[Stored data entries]
"""

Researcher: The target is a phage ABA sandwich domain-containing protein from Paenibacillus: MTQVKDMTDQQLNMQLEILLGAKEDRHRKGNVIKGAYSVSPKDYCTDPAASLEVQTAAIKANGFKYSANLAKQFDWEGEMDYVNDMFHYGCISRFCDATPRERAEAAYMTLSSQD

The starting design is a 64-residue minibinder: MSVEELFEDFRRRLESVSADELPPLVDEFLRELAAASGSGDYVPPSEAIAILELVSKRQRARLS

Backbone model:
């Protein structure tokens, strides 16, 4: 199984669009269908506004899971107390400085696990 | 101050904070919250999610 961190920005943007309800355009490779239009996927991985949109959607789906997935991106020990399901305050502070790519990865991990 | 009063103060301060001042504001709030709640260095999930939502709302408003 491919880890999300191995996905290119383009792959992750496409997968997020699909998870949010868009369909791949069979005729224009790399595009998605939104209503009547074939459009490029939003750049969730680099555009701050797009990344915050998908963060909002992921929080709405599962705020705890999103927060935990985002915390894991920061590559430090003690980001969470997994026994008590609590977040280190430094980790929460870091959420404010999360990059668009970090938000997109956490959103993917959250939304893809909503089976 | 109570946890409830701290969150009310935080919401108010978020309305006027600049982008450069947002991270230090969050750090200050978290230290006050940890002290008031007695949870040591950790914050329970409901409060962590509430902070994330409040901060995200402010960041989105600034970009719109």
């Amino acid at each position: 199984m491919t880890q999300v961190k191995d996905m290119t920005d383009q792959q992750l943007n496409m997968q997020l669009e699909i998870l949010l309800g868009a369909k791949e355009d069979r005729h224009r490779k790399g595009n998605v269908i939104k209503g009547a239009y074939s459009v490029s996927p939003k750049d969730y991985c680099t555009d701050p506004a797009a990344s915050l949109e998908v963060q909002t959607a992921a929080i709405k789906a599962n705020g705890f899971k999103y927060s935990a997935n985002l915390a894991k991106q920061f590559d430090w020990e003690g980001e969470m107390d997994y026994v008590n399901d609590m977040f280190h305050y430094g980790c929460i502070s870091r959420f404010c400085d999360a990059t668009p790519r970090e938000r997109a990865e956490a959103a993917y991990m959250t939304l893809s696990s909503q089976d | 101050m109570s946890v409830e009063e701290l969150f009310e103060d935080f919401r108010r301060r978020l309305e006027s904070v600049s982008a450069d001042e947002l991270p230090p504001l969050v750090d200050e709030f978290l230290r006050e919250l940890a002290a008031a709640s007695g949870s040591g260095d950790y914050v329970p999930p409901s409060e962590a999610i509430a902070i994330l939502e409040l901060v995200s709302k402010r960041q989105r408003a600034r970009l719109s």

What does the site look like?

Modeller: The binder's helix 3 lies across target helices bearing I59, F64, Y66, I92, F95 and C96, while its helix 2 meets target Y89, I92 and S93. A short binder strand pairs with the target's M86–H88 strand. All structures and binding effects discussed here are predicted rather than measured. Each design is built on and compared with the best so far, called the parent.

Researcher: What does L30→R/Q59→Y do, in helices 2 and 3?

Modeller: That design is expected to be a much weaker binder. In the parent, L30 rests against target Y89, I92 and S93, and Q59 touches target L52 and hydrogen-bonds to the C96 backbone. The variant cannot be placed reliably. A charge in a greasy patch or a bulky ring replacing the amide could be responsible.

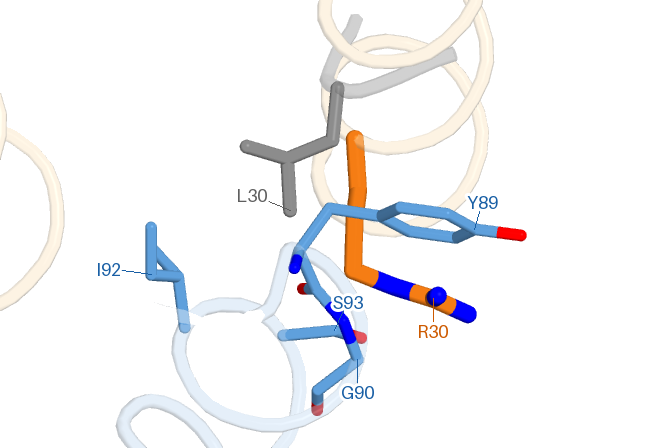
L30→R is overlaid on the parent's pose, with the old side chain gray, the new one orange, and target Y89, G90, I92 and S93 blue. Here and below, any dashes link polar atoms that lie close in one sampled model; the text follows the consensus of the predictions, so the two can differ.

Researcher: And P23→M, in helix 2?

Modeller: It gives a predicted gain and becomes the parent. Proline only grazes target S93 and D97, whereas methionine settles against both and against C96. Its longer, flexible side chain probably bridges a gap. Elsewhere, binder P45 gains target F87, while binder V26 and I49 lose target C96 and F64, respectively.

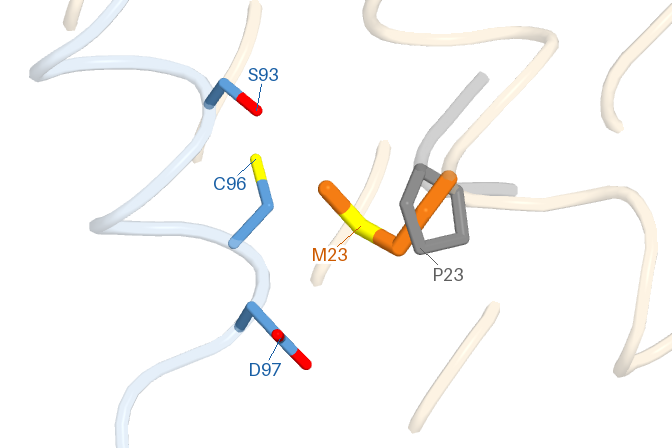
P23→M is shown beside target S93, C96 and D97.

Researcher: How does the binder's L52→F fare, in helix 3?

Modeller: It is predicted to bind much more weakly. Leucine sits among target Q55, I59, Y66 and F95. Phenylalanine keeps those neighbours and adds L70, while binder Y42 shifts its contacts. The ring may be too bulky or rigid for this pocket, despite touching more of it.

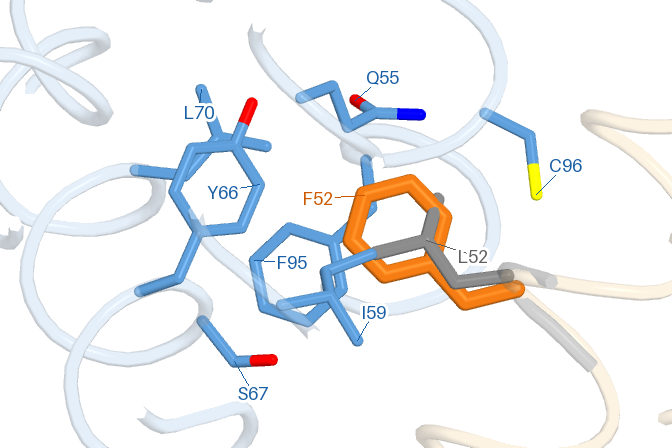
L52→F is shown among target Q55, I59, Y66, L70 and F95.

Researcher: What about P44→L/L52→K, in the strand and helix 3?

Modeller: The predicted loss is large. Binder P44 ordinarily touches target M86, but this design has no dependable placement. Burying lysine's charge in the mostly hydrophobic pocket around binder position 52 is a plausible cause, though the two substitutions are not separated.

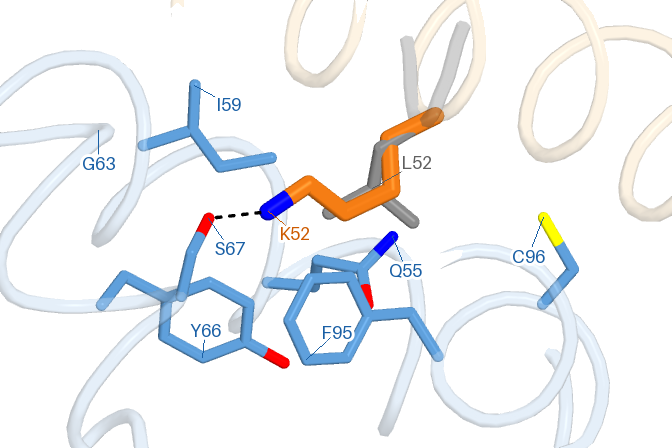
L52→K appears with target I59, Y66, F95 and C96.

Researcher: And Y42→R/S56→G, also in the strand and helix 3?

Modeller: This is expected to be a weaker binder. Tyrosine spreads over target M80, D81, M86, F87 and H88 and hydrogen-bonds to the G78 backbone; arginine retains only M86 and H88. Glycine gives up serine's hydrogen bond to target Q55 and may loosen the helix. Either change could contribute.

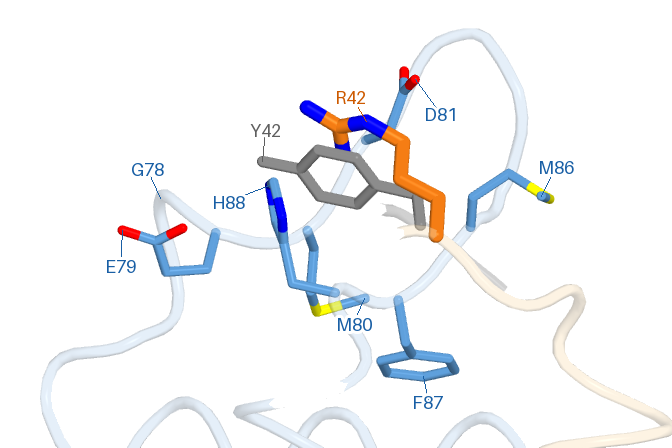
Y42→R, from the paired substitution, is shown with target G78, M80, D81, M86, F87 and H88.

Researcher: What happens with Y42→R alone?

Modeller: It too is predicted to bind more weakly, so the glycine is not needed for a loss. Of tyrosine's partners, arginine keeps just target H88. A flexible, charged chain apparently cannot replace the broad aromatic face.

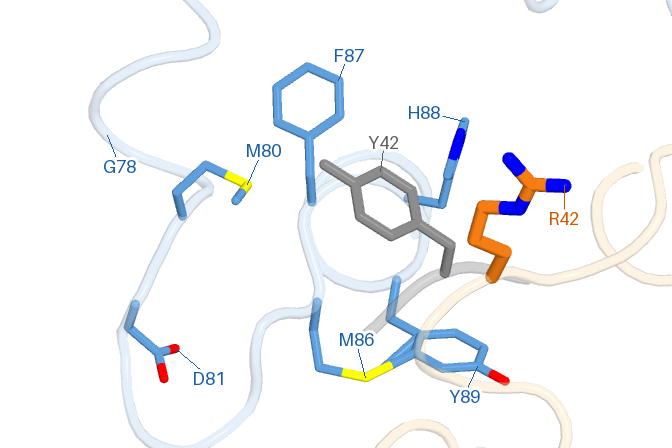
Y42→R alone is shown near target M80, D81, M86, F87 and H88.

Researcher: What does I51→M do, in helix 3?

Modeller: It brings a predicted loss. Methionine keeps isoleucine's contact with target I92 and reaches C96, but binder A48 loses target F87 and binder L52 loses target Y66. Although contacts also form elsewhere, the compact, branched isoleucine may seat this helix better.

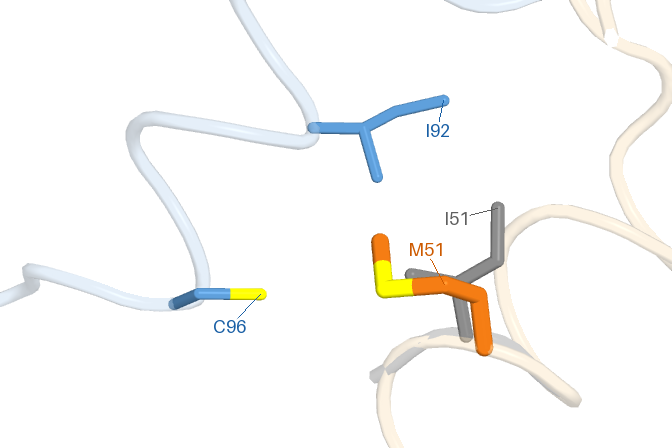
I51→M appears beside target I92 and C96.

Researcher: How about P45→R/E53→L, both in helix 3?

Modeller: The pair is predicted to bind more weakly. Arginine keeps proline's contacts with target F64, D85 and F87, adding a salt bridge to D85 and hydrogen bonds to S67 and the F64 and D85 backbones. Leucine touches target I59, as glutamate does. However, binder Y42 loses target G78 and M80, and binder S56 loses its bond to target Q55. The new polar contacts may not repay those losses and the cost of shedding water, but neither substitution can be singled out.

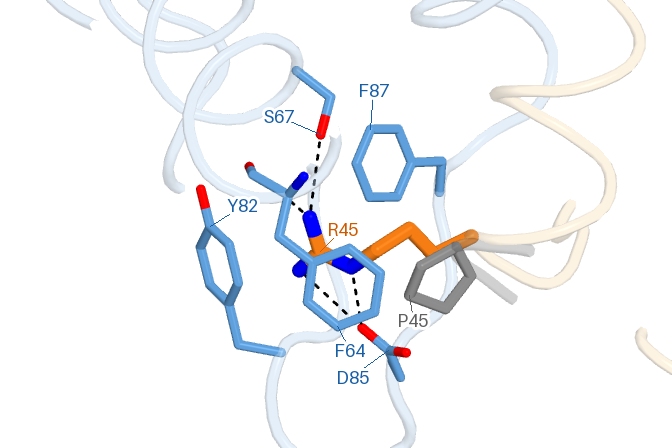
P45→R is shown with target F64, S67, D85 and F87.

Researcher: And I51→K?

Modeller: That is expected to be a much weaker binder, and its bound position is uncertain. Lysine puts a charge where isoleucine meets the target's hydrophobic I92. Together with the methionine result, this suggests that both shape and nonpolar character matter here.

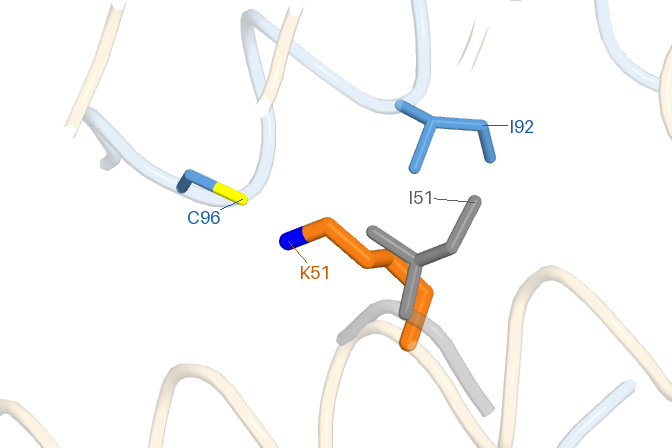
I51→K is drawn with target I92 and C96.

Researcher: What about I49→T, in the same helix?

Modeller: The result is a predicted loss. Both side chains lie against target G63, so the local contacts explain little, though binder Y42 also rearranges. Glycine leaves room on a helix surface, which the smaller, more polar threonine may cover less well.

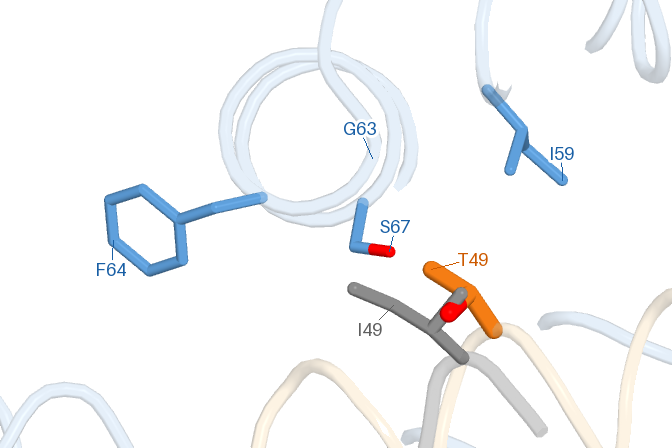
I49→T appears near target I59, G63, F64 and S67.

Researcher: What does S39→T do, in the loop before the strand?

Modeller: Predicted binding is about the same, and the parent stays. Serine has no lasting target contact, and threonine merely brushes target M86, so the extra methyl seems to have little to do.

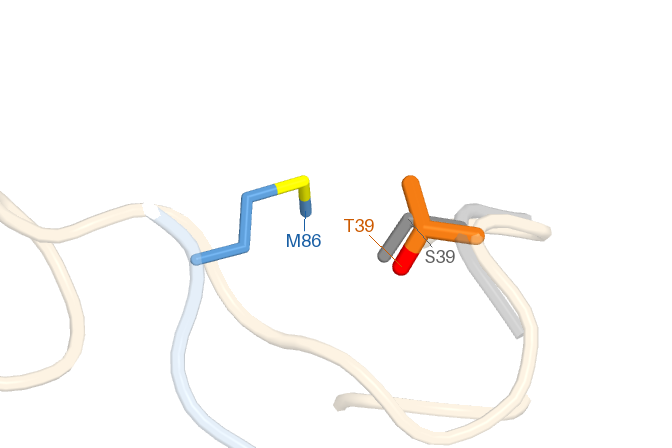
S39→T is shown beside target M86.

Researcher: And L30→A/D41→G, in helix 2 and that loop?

"""

▶ **Activity**: Reproduce exactly the lines of the data above that run from the line with "Researcher: And I51→K?" down to the line with "Modeller: The result", both ends included. Pictures do not belong in the copy.

▶ **Exercise output**:
Researcher: And I51→K?

Modeller: That is expected to be a much weaker binder, and its bound position is uncertain. Lysine puts a charge where isoleucine meets the target's hydrophobic I92. Together with the methionine result, this suggests that both shape and nonpolar character matter here.

I51→K is drawn with target I92 and C96.

Researcher: What about I49→T, in the same helix?

Modeller: The result is a predicted loss. Both side chains lie against target G63, so the local contacts explain little, though binder Y42 also rearranges. Glycine leaves room on a helix surface, which the smaller, more polar threonine may cover less well.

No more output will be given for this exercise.